As we look to bring in professional cyclists from the World Tour, they will naturally want to use the bikes supplied by their teams and sponsors.
Smart Bikes are a big theme in the indoor cycling space at the minute, and are very well suited to competitions that feature multiple rounds in one night – rather than needing to swap out bikes and adjust trainers to different brake types or gearing, these bikes can be adjusted to rider fit. We ran some exhibition races at our Zwift Draft House during the Yorkshire World Championships and used the new Wahoo bikes for a number of these – including our Yorkshire legends race.
Again, depending on the competition, we will likely see a mix being used.
Christopher Jones: Esports competition would require competitors to convene and compete at a single location. In comparison with traditional televised cycling competition, reaching spectators, remote audiences and television audiences is completely different. The interest and attention span of a remote viewer may be shorter for the 3D stylised world of Zwift compared to real-world cycling. Is the Zwift Esport competition simply for a different audience or do you see approaches to enhance the appeal?
Zwift Esports is being established as a completely new discipline, so the formats of the racing and the duration will be very different. Short format racing is the approach we are taking at the minute. For a live audience, this results in high octane attacking racing that is really compelling to watch as you are able to see the strain and the effort of these riders up close. For the audience at home, it is equally exciting, but suited to audiences with attention spans, as you put it, may be shorter. We have also run competitions with multiple race formats – omnium style – including the British Cycling National Champs.
In terms of target audience, the natural fit is with a cycling audience – this tends to be slightly older and male dominant. Our approach to broadcast at this point reflects that as streams are broadcast to Facebook and we have also been looking at traditional television broadcast – the British Cycling eRacing National Champs were broadcast live on BT Sport.
However, there is also an opportunity to bring in younger audience. Naturally, its this younger audience who are at the top of their game when it comes to racing, and these audiences consume media in a different way, which open up more traditional esports broadcasting channels such as Twitch.
Christopher Jones: For traditional competition, the team strategy is a cornerstone of competition. On Zwift there is more accessible data about the competitors. Can you share any details on how team strategy changes or adapts to the Zwift environment (compared to traditional competition)?
Strategy will remain a cornerstone of Zwift competition. While it’s perhaps more obvious to see the numbers of competitors at the minute on Zwift, I think these days there are fewer secrets – most riders are fully aware of the capabilities of their rivals.
Zwift Esports this year has centred around team competition which has made for some great racing. The KISS Super League was focused on the overall team standing competition with individual winner each night. However, the Zwift Classics, that began this summer, are run as one day races. Here, the winner takes all, but teams work together for the end result.
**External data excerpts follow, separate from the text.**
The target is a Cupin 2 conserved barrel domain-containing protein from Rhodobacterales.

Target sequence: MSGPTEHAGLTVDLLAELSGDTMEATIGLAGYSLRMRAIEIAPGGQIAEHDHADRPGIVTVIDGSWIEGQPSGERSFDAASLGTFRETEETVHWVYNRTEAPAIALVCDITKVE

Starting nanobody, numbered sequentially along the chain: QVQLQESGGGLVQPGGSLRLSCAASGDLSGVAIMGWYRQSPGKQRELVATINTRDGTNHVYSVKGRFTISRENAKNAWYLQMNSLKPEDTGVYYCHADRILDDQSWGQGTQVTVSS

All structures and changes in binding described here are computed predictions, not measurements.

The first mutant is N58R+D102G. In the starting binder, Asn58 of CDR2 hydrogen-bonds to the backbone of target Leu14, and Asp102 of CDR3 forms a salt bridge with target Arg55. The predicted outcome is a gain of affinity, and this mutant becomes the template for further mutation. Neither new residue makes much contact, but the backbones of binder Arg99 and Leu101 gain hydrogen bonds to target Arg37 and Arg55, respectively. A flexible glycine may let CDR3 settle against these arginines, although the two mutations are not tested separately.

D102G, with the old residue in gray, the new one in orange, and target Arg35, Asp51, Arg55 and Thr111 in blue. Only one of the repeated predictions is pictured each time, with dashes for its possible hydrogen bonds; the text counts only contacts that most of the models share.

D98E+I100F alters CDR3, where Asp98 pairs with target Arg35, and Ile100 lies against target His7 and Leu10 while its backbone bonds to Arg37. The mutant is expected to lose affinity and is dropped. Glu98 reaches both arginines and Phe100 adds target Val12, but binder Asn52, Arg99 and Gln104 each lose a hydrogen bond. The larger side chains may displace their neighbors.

We have also run KOM and Sprint competitions, so there are tactics to be played out on many different fronts.
One of the biggest strategic differences between Zwift racing and real life competition is the in-game PowerUps. Knowing what these are, how and best to use them can have a huge impact on the overall outcome of the race. The Aero PowerUp for example, is one coveted by riders when coming into the finish of races as it can make the difference between winning and second. Do you choose to hold an Aero PowerUp until the finish, or do you gamble and use it to form a breakaway. These are just some of the new strategies that come into play when racing on Zwift.